AmericanSpirit
Member of the Trade: Night Oblivion
I guess 30 hours or 50 is acceptable for mass production models, but even AFUL is burning in their $200 P5 before shipping, I’d say it’s sloppy to let users do a 500 hour part of manufacturing process for $1,500 high-end models.Audiophiles are a very special breed, in that they would walk 4 miles to drink sour lemonade if they thought it would make their music sound better. I personally believe in burn-in....but if someone doesn’t that’s their own business, I don’t try and sway them either way. Ultimately we have each our own path in this, and ultimately it really depends on what you believe in. If it’s not burn-in, then it’s something else. There is probably 100 (audiophile) things you do that has the same crazy appearance to someone else. Heck, most normal people would be fine with one $40.00 pair of IEMs.
Why would they have to burn it in for you? If you want it, you simply buy it. If you don’t believe in burn-in, you don’t. But they recommend it?
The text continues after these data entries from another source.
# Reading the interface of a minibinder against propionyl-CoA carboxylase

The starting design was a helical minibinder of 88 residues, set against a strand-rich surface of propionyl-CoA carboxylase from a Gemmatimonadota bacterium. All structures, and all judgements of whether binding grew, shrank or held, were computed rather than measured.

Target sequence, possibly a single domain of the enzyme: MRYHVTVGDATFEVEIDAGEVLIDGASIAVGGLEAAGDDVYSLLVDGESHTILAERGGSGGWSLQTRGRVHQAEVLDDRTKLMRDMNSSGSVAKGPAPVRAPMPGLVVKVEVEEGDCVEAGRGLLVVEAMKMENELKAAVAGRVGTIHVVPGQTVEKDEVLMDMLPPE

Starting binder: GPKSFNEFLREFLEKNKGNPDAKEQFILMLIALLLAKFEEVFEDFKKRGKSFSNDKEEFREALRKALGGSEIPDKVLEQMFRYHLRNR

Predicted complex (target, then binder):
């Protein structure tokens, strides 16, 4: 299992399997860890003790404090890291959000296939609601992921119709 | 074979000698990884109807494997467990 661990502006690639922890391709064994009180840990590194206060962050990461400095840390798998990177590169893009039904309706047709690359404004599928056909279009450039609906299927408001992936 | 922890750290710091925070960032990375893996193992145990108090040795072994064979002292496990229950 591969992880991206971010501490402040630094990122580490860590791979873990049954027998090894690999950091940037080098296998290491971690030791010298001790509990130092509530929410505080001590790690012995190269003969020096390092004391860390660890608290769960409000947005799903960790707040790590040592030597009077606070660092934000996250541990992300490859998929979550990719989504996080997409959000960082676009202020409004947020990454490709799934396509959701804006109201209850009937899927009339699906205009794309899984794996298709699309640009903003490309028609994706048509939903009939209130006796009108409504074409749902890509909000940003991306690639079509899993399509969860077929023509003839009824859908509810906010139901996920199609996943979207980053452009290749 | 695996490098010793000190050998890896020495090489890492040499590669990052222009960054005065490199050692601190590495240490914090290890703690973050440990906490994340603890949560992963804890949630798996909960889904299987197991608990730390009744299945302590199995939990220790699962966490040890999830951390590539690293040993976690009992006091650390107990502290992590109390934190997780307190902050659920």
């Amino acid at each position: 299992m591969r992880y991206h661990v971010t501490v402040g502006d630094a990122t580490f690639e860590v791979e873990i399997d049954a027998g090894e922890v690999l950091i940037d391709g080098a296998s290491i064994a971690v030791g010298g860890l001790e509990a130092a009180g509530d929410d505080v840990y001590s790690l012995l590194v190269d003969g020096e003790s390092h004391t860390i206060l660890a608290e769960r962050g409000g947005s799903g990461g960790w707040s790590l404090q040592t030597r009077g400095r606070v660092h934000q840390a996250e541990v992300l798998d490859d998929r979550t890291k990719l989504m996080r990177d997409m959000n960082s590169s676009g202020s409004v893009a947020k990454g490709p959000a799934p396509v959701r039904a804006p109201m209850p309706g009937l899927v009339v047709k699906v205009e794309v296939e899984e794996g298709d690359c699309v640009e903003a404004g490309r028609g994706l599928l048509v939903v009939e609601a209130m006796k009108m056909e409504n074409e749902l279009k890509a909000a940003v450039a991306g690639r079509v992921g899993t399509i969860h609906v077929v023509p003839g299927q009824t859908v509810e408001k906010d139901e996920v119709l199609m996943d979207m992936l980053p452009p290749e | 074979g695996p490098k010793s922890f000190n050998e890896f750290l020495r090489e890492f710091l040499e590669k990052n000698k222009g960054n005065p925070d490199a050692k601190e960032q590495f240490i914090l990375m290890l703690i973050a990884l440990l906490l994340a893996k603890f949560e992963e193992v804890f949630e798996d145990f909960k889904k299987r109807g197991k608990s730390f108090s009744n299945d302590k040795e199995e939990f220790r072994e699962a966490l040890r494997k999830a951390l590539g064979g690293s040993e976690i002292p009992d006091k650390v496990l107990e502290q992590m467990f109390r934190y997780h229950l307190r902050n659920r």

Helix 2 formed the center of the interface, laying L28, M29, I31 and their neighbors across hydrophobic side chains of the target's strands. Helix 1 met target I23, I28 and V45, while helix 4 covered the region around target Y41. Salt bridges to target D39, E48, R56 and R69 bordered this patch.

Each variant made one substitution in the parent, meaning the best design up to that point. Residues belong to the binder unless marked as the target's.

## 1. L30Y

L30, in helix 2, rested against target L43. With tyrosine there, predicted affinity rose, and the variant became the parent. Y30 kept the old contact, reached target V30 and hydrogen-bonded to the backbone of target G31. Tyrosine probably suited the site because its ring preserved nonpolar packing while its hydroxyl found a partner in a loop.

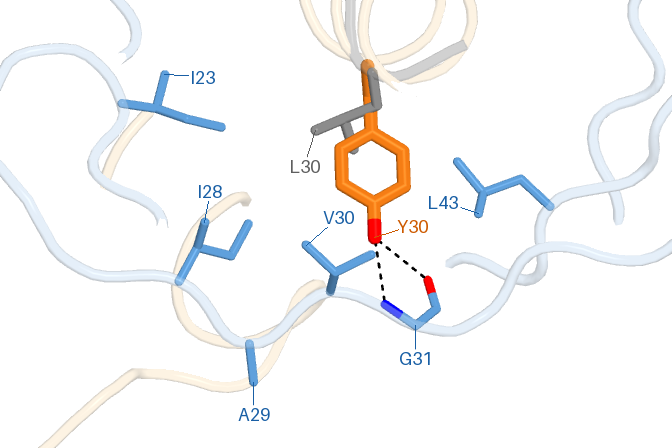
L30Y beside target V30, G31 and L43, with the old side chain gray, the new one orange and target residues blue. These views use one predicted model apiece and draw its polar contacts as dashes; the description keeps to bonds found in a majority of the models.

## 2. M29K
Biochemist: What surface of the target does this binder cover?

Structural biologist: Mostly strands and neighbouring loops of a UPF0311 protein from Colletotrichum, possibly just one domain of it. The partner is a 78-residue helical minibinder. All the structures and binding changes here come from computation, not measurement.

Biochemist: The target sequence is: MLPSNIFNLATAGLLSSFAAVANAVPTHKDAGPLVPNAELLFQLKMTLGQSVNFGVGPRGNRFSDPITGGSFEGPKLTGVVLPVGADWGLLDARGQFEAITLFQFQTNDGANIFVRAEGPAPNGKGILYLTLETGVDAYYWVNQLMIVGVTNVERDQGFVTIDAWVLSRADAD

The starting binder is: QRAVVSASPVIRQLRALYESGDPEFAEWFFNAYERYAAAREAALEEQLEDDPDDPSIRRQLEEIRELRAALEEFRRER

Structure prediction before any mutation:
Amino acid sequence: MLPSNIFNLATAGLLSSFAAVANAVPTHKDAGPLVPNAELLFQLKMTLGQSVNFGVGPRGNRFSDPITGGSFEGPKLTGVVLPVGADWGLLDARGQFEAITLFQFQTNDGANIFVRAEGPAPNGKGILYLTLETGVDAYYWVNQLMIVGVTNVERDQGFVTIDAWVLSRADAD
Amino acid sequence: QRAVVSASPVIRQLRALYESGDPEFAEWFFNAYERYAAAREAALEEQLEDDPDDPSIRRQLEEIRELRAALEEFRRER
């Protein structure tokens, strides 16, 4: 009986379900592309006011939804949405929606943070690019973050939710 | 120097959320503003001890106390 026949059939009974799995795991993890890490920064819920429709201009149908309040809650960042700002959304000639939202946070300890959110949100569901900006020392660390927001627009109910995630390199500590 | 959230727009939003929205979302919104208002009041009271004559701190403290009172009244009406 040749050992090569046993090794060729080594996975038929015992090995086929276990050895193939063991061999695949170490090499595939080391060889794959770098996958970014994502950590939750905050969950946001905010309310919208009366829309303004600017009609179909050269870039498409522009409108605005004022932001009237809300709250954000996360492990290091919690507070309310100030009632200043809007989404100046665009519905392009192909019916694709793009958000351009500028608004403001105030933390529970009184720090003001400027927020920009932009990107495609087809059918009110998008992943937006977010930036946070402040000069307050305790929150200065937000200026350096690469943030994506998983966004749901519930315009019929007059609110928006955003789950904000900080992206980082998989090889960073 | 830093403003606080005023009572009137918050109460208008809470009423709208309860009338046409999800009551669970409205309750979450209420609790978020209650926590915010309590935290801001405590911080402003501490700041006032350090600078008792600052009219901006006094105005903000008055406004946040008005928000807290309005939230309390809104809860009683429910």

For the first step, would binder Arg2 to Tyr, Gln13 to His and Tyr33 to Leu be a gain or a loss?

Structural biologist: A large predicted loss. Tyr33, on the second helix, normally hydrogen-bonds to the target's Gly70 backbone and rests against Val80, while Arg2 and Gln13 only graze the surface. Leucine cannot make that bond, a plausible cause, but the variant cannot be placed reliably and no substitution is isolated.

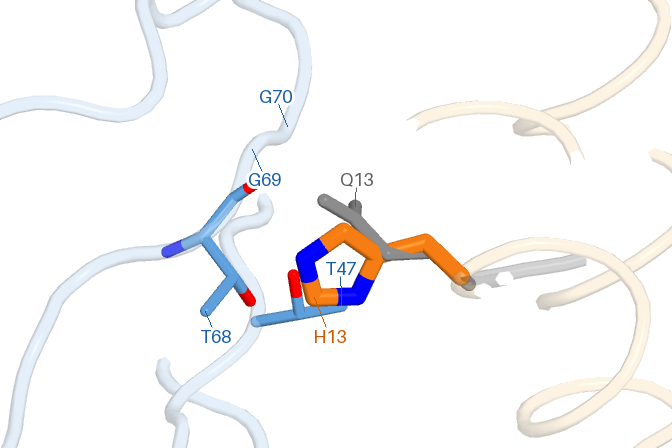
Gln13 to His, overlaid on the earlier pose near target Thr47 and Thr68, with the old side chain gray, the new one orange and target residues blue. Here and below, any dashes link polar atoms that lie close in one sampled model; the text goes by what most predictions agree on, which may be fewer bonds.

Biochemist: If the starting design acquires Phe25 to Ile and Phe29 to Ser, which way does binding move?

Many manufacturers believe in burn-in, it’s no big deal, unless somehow you make it an issue? Sony states that their DAPs need a certain amount of burn-in, even Woo Audio states there amps require burn-in. If you don’t do it, that’s fine, but it is recommended by the manufacturer, same as they are doing here.
But you also got the point “buy or no buy“ is tossed to buyer’s decision. It just feels silly to me that manufacturers claims for such long period of burn-in for presumably their TOTL grade, if burn-in is required, that $1500 price tag shall included at least 400hrs of jobs done, and let users do their industry standard 100hrs.